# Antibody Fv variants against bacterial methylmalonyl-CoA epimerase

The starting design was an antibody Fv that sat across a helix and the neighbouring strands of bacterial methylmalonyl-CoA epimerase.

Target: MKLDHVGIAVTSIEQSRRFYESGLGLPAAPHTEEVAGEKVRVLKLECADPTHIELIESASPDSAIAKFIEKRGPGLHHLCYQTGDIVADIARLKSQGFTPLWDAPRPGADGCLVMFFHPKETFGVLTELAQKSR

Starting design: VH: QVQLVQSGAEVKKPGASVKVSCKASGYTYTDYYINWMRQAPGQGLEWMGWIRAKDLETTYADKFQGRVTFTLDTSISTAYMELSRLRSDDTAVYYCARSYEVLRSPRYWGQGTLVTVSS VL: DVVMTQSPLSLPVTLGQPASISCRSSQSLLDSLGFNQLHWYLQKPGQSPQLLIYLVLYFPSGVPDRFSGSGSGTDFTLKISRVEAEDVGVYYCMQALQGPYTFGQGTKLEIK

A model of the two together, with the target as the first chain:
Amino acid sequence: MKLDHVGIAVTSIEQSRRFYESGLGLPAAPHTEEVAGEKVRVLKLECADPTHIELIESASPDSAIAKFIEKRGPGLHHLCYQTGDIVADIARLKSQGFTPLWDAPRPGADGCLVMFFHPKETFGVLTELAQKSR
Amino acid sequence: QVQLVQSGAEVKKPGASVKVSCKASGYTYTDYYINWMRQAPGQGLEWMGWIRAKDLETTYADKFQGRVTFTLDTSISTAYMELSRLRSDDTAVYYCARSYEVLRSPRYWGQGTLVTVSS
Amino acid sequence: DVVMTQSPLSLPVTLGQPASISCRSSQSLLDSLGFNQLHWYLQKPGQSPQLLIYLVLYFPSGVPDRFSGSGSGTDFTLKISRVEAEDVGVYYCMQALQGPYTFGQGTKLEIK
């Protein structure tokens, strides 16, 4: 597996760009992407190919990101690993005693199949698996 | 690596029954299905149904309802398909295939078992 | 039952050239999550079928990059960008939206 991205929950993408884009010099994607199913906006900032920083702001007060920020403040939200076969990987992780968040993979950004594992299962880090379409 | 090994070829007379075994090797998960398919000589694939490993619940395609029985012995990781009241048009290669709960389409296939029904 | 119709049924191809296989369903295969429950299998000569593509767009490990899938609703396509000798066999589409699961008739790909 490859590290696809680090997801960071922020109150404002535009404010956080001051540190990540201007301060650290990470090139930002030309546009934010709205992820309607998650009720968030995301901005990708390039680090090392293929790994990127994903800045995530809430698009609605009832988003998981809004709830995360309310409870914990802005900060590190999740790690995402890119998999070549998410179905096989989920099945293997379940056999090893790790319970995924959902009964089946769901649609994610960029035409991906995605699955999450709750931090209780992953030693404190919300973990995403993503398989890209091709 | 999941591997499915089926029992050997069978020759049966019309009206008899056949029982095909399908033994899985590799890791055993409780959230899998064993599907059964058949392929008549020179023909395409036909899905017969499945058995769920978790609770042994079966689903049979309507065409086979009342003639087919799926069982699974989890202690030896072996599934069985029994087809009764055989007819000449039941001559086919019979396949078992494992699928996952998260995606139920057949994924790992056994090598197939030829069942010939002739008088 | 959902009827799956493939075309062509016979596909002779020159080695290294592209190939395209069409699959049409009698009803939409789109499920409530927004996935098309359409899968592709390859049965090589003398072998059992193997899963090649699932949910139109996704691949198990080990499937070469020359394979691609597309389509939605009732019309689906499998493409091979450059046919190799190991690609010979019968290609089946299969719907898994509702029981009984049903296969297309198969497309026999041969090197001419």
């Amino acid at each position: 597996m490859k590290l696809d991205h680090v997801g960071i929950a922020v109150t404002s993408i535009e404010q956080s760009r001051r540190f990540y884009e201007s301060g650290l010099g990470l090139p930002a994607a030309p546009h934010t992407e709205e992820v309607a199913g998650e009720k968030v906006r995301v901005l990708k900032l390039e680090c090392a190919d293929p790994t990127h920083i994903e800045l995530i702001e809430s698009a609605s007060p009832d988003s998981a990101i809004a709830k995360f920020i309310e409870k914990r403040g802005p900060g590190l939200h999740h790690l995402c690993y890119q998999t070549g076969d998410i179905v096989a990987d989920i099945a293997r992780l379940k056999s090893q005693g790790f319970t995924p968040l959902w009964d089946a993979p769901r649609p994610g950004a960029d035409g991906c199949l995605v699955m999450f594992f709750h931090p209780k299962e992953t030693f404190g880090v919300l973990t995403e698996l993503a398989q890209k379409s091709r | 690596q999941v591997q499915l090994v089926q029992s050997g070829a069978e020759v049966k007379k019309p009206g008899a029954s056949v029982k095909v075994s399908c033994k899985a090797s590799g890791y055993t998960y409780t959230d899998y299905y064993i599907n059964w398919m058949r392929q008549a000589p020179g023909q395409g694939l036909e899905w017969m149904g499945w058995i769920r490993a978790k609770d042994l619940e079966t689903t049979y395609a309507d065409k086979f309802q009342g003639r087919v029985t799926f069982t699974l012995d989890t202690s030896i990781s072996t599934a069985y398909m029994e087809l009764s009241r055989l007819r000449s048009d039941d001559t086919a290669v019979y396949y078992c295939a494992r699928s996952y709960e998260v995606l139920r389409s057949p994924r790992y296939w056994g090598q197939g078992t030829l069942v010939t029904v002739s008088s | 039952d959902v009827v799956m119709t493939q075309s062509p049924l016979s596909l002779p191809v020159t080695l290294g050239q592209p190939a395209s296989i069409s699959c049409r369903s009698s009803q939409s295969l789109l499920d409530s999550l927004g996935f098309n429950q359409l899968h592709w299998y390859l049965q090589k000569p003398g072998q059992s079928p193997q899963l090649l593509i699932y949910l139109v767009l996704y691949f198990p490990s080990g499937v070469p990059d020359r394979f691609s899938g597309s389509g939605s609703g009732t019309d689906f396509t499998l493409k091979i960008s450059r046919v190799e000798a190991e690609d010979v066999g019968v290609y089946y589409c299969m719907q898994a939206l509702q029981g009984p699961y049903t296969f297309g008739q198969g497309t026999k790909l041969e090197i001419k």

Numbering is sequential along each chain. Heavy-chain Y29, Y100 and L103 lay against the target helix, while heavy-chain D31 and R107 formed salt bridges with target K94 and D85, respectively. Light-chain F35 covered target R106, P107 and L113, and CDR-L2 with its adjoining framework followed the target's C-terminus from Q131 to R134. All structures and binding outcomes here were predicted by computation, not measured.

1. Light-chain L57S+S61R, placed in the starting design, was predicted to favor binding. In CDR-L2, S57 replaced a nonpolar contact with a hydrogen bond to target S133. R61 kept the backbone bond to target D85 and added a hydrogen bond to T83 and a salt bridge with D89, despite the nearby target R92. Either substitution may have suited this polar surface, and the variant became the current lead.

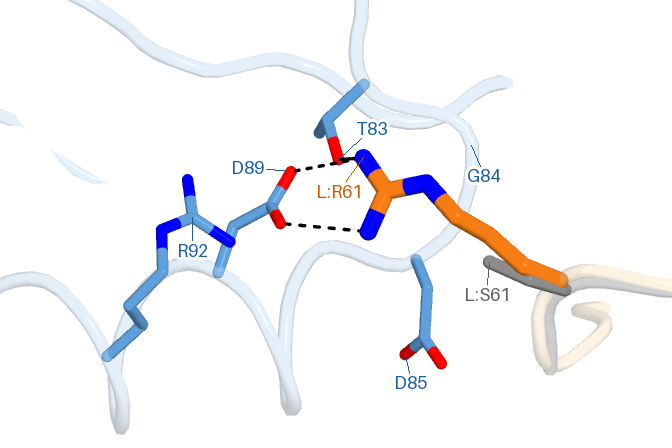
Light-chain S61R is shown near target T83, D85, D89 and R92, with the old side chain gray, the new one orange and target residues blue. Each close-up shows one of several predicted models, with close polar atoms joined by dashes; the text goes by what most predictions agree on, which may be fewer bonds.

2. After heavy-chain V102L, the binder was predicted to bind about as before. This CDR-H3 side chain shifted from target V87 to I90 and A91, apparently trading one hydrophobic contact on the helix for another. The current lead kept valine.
========================
EXERCISE INSTRUCTIONS
The records above should be duplicated exactly, with none of their pictures kept.

WRITTEN REPLY
# Antibody Fv variants against bacterial methylmalonyl-CoA epimerase

The starting design was an antibody Fv that sat across a helix and the neighbouring strands of bacterial methylmalonyl-CoA epimerase.

Target: MKLDHVGIAVTSIEQSRRFYESGLGLPAAPHTEEVAGEKVRVLKLECADPTHIELIESASPDSAIAKFIEKRGPGLHHLCYQTGDIVADIARLKSQGFTPLWDAPRPGADGCLVMFFHPKETFGVLTELAQKSR

Starting design: VH: QVQLVQSGAEVKKPGASVKVSCKASGYTYTDYYINWMRQAPGQGLEWMGWIRAKDLETTYADKFQGRVTFTLDTSISTAYMELSRLRSDDTAVYYCARSYEVLRSPRYWGQGTLVTVSS VL: DVVMTQSPLSLPVTLGQPASISCRSSQSLLDSLGFNQLHWYLQKPGQSPQLLIYLVLYFPSGVPDRFSGSGSGTDFTLKISRVEAEDVGVYYCMQALQGPYTFGQGTKLEIK

A model of the two together, with the target as the first chain:
Amino acid sequence: MKLDHVGIAVTSIEQSRRFYESGLGLPAAPHTEEVAGEKVRVLKLECADPTHIELIESASPDSAIAKFIEKRGPGLHHLCYQTGDIVADIARLKSQGFTPLWDAPRPGADGCLVMFFHPKETFGVLTELAQKSR
Amino acid sequence: QVQLVQSGAEVKKPGASVKVSCKASGYTYTDYYINWMRQAPGQGLEWMGWIRAKDLETTYADKFQGRVTFTLDTSISTAYMELSRLRSDDTAVYYCARSYEVLRSPRYWGQGTLVTVSS
Amino acid sequence: DVVMTQSPLSLPVTLGQPASISCRSSQSLLDSLGFNQLHWYLQKPGQSPQLLIYLVLYFPSGVPDRFSGSGSGTDFTLKISRVEAEDVGVYYCMQALQGPYTFGQGTKLEIK
């Protein structure tokens, strides 16, 4: 597996760009992407190919990101690993005693199949698996 | 690596029954299905149904309802398909295939078992 | 039952050239999550079928990059960008939206 991205929950993408884009010099994607199913906006900032920083702001007060920020403040939200076969990987992780968040993979950004594992299962880090379409 | 090994070829007379075994090797998960398919000589694939490993619940395609029985012995990781009241048009290669709960389409296939029904 | 119709049924191809296989369903295969429950299998000569593509767009490990899938609703396509000798066999589409699961008739790909 490859590290696809680090997801960071922020109150404002535009404010956080001051540190990540201007301060650290990470090139930002030309546009934010709205992820309607998650009720968030995301901005990708390039680090090392293929790994990127994903800045995530809430698009609605009832988003998981809004709830995360309310409870914990802005900060590190999740790690995402890119998999070549998410179905096989989920099945293997379940056999090893790790319970995924959902009964089946769901649609994610960029035409991906995605699955999450709750931090209780992953030693404190919300973990995403993503398989890209091709 | 999941591997499915089926029992050997069978020759049966019309009206008899056949029982095909399908033994899985590799890791055993409780959230899998064993599907059964058949392929008549020179023909395409036909899905017969499945058995769920978790609770042994079966689903049979309507065409086979009342003639087919799926069982699974989890202690030896072996599934069985029994087809009764055989007819000449039941001559086919019979396949078992494992699928996952998260995606139920057949994924790992056994090598197939030829069942010939002739008088 | 959902009827799956493939075309062509016979596909002779020159080695290294592209190939395209069409699959049409009698009803939409789109499920409530927004996935098309359409899968592709390859049965090589003398072998059992193997899963090649699932949910139109996704691949198990080990499937070469020359394979691609597309389509939605009732019309689906499998493409091979450059046919190799190991690609010979019968290609089946299969719907898994509702029981009984049903296969297309198969497309026999041969090197001419």
């Amino acid at each position: 597996m490859k590290l696809d991205h680090v997801g960071i929950a922020v109150t404002s993408i535009e404010q956080s760009r001051r540190f990540y884009e201007s301060g650290l010099g990470l090139p930002a994607a030309p546009h934010t992407e709205e992820v309607a199913g998650e009720k968030v906006r995301v901005l990708k900032l390039e680090c090392a190919d293929p790994t990127h920083i994903e800045l995530i702001e809430s698009a609605s007060p009832d988003s998981a990101i809004a709830k995360f920020i309310e409870k914990r403040g802005p900060g590190l939200h999740h790690l995402c690993y890119q998999t070549g076969d998410i179905v096989a990987d989920i099945a293997r992780l379940k056999s090893q005693g790790f319970t995924p968040l959902w009964d089946a993979p769901r649609p994610g950004a960029d035409g991906c199949l995605v699955m999450f594992f709750h931090p209780k299962e992953t030693f404190g880090v919300l973990t995403e698996l993503a398989q890209k379409s091709r | 690596q999941v591997q499915l090994v089926q029992s050997g070829a069978e020759v049966k007379k019309p009206g008899a029954s056949v029982k095909v075994s399908c033994k899985a090797s590799g890791y055993t998960y409780t959230d899998y299905y064993i599907n059964w398919m058949r392929q008549a000589p020179g023909q395409g694939l036909e899905w017969m149904g499945w058995i769920r490993a978790k609770d042994l619940e079966t689903t049979y395609a309507d065409k086979f309802q009342g003639r087919v029985t799926f069982t699974l012995d989890t202690s030896i990781s072996t599934a069985y398909m029994e087809l009764s009241r055989l007819r000449s048009d039941d001559t086919a290669v019979y396949y078992c295939a494992r699928s996952y709960e998260v995606l139920r389409s057949p994924r790992y296939w056994g090598q197939g078992t030829l069942v010939t029904v002739s008088s | 039952d959902v009827v799956m119709t493939q075309s062509p049924l016979s596909l002779p191809v020159t080695l290294g050239q592209p190939a395209s296989i069409s699959c049409r369903s009698s009803q939409s295969l789109l499920d409530s999550l927004g996935f098309n429950q359409l899968h592709w299998y390859l049965q090589k000569p003398g072998q059992s079928p193997q899963l090649l593509i699932y949910l139109v767009l996704y691949f198990p490990s080990g499937v070469p990059d020359r394979f691609s899938g597309s389509g939605s609703g009732t019309d689906f396509t499998l493409k091979i960008s450059r046919v190799e000798a190991e690609d010979v066999g019968v290609y089946y589409c299969m719907q898994a939206l509702q029981g009984p699961y049903t296969f297309g008739q198969g497309t026999k790909l041969e090197i001419k």

Numbering is sequential along each chain. Heavy-chain Y29, Y100 and L103 lay against the target helix, while heavy-chain D31 and R107 formed salt bridges with target K94 and D85, respectively. Light-chain F35 covered target R106, P107 and L113, and CDR-L2 with its adjoining framework followed the target's C-terminus from Q131 to R134. All structures and binding outcomes here were predicted by computation, not measured.

1. Light-chain L57S+S61R, placed in the starting design, was predicted to favor binding. In CDR-L2, S57 replaced a nonpolar contact with a hydrogen bond to target S133. R61 kept the backbone bond to target D85 and added a hydrogen bond to T83 and a salt bridge with D89, despite the nearby target R92. Either substitution may have suited this polar surface, and the variant became the current lead.

Light-chain S61R is shown near target T83, D85, D89 and R92, with the old side chain gray, the new one orange and target residues blue. Each close-up shows one of several predicted models, with close polar atoms joined by dashes; the text goes by what most predictions agree on, which may be fewer bonds.

2. After heavy-chain V102L, the binder was predicted to bind about as before. This CDR-H3 side chain shifted from target V87 to I90 and A91, apparently trading one hydrophobic contact on the helix for another. The current lead kept valine.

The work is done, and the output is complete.